On Saturday I read Cold Asylum, which quickly dispenses with a set-up for several new locations and then with its title scene (a refrigerated, multi-warehouse-sized morgue inhabited by cannibalistic mutants[1]), to proceed quickly into a Most Dangerous Game pastiche in which the newest member of the band of adventurers (a young, sheltered cultist kung fu monk pulled forward through time[2] from right before the nuclear war) starts to show cracks in his loyalties and capabilities. How will they get out of this one?!
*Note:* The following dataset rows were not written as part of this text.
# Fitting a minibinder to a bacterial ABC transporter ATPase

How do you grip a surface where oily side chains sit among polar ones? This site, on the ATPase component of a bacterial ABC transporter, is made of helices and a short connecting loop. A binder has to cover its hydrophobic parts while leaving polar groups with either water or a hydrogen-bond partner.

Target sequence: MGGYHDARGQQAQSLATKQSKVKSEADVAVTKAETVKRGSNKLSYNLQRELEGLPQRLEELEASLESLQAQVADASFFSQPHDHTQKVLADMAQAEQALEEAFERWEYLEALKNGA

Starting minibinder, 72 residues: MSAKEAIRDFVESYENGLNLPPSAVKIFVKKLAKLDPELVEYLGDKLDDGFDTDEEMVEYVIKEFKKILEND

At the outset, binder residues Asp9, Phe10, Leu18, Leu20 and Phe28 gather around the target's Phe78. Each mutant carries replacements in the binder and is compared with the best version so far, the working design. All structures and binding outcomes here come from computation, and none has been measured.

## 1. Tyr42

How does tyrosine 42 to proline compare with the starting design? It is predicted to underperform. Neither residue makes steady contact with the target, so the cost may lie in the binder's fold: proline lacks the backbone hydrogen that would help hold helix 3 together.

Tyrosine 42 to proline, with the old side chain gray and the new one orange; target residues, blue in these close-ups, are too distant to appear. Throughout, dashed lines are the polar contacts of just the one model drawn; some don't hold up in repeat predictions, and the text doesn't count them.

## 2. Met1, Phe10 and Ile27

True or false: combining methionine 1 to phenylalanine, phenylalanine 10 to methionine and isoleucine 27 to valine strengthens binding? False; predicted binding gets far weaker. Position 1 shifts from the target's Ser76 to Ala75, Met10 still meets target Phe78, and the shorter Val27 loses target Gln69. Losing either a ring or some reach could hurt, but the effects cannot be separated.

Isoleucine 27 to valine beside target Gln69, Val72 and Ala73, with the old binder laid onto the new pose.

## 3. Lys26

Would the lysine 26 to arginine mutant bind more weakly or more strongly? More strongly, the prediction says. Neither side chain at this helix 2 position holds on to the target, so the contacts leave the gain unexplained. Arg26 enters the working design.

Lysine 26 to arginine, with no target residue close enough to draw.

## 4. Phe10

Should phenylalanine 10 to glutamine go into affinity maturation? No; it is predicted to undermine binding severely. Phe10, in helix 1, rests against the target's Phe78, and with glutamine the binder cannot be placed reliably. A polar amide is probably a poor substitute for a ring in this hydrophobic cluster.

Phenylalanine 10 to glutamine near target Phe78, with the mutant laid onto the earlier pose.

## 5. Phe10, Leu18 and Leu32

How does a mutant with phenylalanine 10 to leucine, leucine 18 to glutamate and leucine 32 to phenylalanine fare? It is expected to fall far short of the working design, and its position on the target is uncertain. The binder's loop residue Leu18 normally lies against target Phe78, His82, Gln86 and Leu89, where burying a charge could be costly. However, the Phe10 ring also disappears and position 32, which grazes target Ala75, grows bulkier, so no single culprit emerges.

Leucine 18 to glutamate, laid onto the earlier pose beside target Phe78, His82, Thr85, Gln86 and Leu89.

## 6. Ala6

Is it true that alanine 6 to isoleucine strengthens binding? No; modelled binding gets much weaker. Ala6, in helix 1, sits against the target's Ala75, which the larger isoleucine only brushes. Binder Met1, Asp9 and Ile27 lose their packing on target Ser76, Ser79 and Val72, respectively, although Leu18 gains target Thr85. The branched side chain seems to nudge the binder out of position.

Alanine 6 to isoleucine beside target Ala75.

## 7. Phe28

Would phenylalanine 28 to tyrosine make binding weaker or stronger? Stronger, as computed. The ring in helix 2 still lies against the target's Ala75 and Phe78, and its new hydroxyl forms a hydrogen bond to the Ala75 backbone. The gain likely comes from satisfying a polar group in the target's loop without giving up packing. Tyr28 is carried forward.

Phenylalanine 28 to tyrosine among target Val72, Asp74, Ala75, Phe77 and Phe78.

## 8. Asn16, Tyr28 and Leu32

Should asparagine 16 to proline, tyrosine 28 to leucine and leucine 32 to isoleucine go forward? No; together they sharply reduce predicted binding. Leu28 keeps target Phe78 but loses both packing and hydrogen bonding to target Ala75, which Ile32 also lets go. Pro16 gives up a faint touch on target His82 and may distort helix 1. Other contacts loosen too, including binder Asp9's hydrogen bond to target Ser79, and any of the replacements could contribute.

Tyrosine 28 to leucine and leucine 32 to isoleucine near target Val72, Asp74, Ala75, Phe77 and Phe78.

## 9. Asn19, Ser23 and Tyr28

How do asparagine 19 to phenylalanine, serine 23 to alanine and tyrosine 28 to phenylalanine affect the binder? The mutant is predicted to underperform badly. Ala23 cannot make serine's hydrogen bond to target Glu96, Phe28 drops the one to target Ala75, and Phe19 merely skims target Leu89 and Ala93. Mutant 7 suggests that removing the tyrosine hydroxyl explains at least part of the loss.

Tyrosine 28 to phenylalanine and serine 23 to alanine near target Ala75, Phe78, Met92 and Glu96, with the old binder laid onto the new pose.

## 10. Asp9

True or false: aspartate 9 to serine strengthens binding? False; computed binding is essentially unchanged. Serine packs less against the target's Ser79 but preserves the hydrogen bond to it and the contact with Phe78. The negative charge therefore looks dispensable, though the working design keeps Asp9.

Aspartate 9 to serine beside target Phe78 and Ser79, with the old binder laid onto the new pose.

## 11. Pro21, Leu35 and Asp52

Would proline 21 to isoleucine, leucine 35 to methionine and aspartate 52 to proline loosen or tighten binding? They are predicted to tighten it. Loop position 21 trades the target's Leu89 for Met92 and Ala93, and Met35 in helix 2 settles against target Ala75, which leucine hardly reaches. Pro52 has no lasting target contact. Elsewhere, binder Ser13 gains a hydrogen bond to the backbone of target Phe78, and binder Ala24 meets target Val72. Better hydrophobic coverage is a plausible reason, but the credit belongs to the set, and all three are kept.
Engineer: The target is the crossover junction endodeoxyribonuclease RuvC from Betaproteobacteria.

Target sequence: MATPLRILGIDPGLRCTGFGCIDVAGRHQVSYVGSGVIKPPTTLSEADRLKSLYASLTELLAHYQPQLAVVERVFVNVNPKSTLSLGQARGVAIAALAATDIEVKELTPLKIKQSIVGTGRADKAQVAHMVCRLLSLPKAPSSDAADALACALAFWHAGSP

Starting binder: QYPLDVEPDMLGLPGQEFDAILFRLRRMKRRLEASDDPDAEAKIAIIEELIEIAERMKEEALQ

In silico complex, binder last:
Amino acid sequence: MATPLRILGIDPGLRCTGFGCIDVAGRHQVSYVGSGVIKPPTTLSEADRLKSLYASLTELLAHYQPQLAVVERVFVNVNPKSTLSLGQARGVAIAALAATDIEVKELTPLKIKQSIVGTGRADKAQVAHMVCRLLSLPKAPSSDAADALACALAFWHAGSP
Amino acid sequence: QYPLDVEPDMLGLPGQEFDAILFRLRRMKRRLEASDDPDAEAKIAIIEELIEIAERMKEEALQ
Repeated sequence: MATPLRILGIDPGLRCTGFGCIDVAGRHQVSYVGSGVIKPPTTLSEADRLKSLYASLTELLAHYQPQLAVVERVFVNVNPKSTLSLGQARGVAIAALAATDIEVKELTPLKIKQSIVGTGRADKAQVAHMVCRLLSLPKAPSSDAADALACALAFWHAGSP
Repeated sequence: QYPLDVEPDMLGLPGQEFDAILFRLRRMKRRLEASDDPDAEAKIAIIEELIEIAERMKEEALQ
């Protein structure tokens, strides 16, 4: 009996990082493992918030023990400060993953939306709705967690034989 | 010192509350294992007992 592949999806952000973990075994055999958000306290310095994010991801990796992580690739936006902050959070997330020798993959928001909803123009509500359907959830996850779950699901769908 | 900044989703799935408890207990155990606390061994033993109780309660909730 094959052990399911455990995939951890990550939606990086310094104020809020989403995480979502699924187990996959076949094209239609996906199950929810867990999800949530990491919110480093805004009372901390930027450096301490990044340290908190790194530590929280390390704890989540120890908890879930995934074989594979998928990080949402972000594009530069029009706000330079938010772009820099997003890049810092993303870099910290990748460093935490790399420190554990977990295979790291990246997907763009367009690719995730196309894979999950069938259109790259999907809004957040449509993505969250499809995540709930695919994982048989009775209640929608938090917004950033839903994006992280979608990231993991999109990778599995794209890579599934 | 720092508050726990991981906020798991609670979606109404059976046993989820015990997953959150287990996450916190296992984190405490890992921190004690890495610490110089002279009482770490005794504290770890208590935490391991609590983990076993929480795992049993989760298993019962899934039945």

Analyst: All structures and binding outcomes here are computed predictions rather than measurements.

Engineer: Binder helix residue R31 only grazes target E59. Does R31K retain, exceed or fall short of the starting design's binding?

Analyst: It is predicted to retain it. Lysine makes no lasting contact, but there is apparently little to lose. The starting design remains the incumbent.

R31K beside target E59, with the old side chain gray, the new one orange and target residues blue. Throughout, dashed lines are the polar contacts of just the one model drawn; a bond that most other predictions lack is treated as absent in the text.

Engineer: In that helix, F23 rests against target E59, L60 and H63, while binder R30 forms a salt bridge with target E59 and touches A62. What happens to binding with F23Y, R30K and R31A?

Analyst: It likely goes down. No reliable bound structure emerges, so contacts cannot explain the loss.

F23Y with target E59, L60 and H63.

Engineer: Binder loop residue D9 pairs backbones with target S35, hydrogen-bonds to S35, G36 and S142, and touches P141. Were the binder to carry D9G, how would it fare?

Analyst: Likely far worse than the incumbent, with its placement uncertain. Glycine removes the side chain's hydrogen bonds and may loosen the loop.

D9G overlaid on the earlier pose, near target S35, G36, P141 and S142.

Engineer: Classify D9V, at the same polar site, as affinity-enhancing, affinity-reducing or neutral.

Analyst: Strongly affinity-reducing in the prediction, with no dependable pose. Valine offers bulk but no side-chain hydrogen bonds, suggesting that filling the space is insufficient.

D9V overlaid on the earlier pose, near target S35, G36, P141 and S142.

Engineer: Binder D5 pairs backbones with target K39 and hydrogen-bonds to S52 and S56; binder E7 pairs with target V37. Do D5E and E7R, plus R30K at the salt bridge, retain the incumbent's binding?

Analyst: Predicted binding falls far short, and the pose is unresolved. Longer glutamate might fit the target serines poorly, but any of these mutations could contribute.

[1] I know it’s easy to see that I’m reading one of these books, roll your eyes, and move on, maybe wondering why I bother. This, right here, is why I bother. It’s just such a perfectly macabre sample of post-apocalyptica. And I know, it’s silly to imagine the refrigerators working a hundred years on, but that’s one of the premises you just have to accept. The nuclear generators are buried well, and they keep running without service. Otherwise, the whole series falls apart, because how would the teleporters work without power? Also, the part where the teleporters just never send you to an unpowered or otherwise destroyed location was a piece of genius in its own right.
[2] Also, all the time travel. Seriously, 125 book sci-fi series that is simultaneously post-apocalyptic and has good gender equity throughout? Except for the obligatory gun fetishism, what’s not to like?